• Exercise details:
Without its pictures, the listing below is to be transcribed exactly.

• Listed entries:
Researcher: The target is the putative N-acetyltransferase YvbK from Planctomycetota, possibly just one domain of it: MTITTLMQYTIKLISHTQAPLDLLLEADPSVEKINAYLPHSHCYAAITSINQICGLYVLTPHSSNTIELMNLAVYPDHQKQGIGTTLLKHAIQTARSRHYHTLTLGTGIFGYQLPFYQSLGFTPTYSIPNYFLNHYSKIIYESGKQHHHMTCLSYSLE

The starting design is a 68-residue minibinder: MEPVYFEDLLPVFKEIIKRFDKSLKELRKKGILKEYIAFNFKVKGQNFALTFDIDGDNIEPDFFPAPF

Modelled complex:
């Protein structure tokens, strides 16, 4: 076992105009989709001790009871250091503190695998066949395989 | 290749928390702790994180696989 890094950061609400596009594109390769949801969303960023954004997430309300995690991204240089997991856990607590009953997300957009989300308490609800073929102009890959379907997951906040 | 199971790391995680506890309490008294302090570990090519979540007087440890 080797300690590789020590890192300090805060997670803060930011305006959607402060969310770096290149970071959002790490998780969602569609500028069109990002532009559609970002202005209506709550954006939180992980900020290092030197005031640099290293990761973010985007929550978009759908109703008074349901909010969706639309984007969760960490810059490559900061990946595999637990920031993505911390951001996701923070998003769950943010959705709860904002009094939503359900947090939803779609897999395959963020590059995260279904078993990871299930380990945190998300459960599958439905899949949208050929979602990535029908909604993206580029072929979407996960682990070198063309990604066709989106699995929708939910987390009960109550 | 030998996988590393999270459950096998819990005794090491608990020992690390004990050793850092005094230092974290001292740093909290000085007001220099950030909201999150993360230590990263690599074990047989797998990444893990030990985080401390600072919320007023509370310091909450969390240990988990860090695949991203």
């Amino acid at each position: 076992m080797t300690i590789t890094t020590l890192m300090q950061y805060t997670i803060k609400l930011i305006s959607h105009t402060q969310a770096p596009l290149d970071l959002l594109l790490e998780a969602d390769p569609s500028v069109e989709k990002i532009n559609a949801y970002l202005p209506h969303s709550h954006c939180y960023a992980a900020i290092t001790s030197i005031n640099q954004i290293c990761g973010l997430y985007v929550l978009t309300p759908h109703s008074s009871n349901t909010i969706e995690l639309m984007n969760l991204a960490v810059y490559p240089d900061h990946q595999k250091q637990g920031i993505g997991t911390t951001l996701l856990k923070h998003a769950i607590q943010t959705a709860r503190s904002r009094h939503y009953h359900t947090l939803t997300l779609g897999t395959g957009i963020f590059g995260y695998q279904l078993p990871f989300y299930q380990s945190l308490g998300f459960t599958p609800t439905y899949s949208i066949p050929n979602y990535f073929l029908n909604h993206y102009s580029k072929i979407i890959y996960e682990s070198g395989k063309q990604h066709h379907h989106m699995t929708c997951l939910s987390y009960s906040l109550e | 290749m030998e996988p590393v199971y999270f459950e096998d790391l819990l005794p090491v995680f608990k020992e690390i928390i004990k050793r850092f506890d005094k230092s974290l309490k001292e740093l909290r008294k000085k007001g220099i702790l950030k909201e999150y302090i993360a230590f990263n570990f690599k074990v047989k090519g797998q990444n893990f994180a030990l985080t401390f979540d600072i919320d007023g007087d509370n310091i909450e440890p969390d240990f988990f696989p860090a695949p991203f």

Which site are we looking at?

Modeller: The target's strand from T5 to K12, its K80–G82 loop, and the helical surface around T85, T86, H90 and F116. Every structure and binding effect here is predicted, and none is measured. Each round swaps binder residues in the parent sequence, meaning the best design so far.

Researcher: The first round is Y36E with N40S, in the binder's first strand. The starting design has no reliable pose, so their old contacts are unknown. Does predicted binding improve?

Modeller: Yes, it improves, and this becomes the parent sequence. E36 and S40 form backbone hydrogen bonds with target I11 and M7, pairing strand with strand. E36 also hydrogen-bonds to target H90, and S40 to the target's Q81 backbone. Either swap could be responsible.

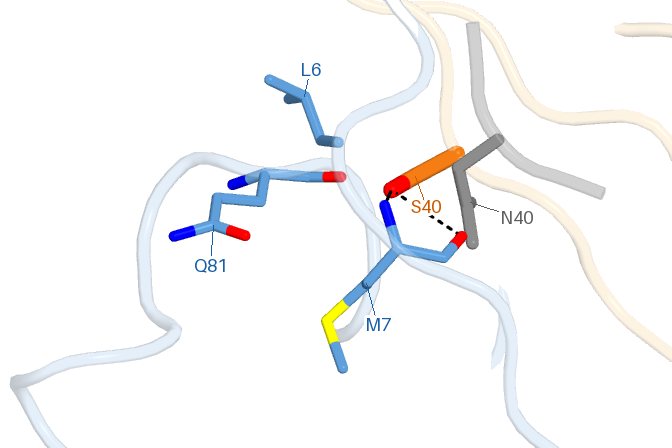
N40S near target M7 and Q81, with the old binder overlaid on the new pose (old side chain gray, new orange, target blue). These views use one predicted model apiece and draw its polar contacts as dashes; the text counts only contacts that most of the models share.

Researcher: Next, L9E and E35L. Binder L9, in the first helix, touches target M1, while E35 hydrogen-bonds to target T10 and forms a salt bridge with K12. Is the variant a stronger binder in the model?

• Completed task:
Researcher: The target is the putative N-acetyltransferase YvbK from Planctomycetota, possibly just one domain of it: MTITTLMQYTIKLISHTQAPLDLLLEADPSVEKINAYLPHSHCYAAITSINQICGLYVLTPHSSNTIELMNLAVYPDHQKQGIGTTLLKHAIQTARSRHYHTLTLGTGIFGYQLPFYQSLGFTPTYSIPNYFLNHYSKIIYESGKQHHHMTCLSYSLE

The starting design is a 68-residue minibinder: MEPVYFEDLLPVFKEIIKRFDKSLKELRKKGILKEYIAFNFKVKGQNFALTFDIDGDNIEPDFFPAPF

Modelled complex:
């Protein structure tokens, strides 16, 4: 076992105009989709001790009871250091503190695998066949395989 | 290749928390702790994180696989 890094950061609400596009594109390769949801969303960023954004997430309300995690991204240089997991856990607590009953997300957009989300308490609800073929102009890959379907997951906040 | 199971790391995680506890309490008294302090570990090519979540007087440890 080797300690590789020590890192300090805060997670803060930011305006959607402060969310770096290149970071959002790490998780969602569609500028069109990002532009559609970002202005209506709550954006939180992980900020290092030197005031640099290293990761973010985007929550978009759908109703008074349901909010969706639309984007969760960490810059490559900061990946595999637990920031993505911390951001996701923070998003769950943010959705709860904002009094939503359900947090939803779609897999395959963020590059995260279904078993990871299930380990945190998300459960599958439905899949949208050929979602990535029908909604993206580029072929979407996960682990070198063309990604066709989106699995929708939910987390009960109550 | 030998996988590393999270459950096998819990005794090491608990020992690390004990050793850092005094230092974290001292740093909290000085007001220099950030909201999150993360230590990263690599074990047989797998990444893990030990985080401390600072919320007023509370310091909450969390240990988990860090695949991203």
């Amino acid at each position: 076992m080797t300690i590789t890094t020590l890192m300090q950061y805060t997670i803060k609400l930011i305006s959607h105009t402060q969310a770096p596009l290149d970071l959002l594109l790490e998780a969602d390769p569609s500028v069109e989709k990002i532009n559609a949801y970002l202005p209506h969303s709550h954006c939180y960023a992980a900020i290092t001790s030197i005031n640099q954004i290293c990761g973010l997430y985007v929550l978009t309300p759908h109703s008074s009871n349901t909010i969706e995690l639309m984007n969760l991204a960490v810059y490559p240089d900061h990946q595999k250091q637990g920031i993505g997991t911390t951001l996701l856990k923070h998003a769950i607590q943010t959705a709860r503190s904002r009094h939503y009953h359900t947090l939803t997300l779609g897999t395959g957009i963020f590059g995260y695998q279904l078993p990871f989300y299930q380990s945190l308490g998300f459960t599958p609800t439905y899949s949208i066949p050929n979602y990535f073929l029908n909604h993206y102009s580029k072929i979407i890959y996960e682990s070198g395989k063309q990604h066709h379907h989106m699995t929708c997951l939910s987390y009960s906040l109550e | 290749m030998e996988p590393v199971y999270f459950e096998d790391l819990l005794p090491v995680f608990k020992e690390i928390i004990k050793r850092f506890d005094k230092s974290l309490k001292e740093l909290r008294k000085k007001g220099i702790l950030k909201e999150y302090i993360a230590f990263n570990f690599k074990v047989k090519g797998q990444n893990f994180a030990l985080t401390f979540d600072i919320d007023g007087d509370n310091i909450e440890p969390d240990f988990f696989p860090a695949p991203f």

Which site are we looking at?

Modeller: The target's strand from T5 to K12, its K80–G82 loop, and the helical surface around T85, T86, H90 and F116. Every structure and binding effect here is predicted, and none is measured. Each round swaps binder residues in the parent sequence, meaning the best design so far.

Researcher: The first round is Y36E with N40S, in the binder's first strand. The starting design has no reliable pose, so their old contacts are unknown. Does predicted binding improve?

Modeller: Yes, it improves, and this becomes the parent sequence. E36 and S40 form backbone hydrogen bonds with target I11 and M7, pairing strand with strand. E36 also hydrogen-bonds to target H90, and S40 to the target's Q81 backbone. Either swap could be responsible.

N40S near target M7 and Q81, with the old binder overlaid on the new pose (old side chain gray, new orange, target blue). These views use one predicted model apiece and draw its polar contacts as dashes; the text counts only contacts that most of the models share.

Researcher: Next, L9E and E35L. Binder L9, in the first helix, touches target M1, while E35 hydrogen-bonds to target T10 and forms a salt bridge with K12. Is the variant a stronger binder in the model?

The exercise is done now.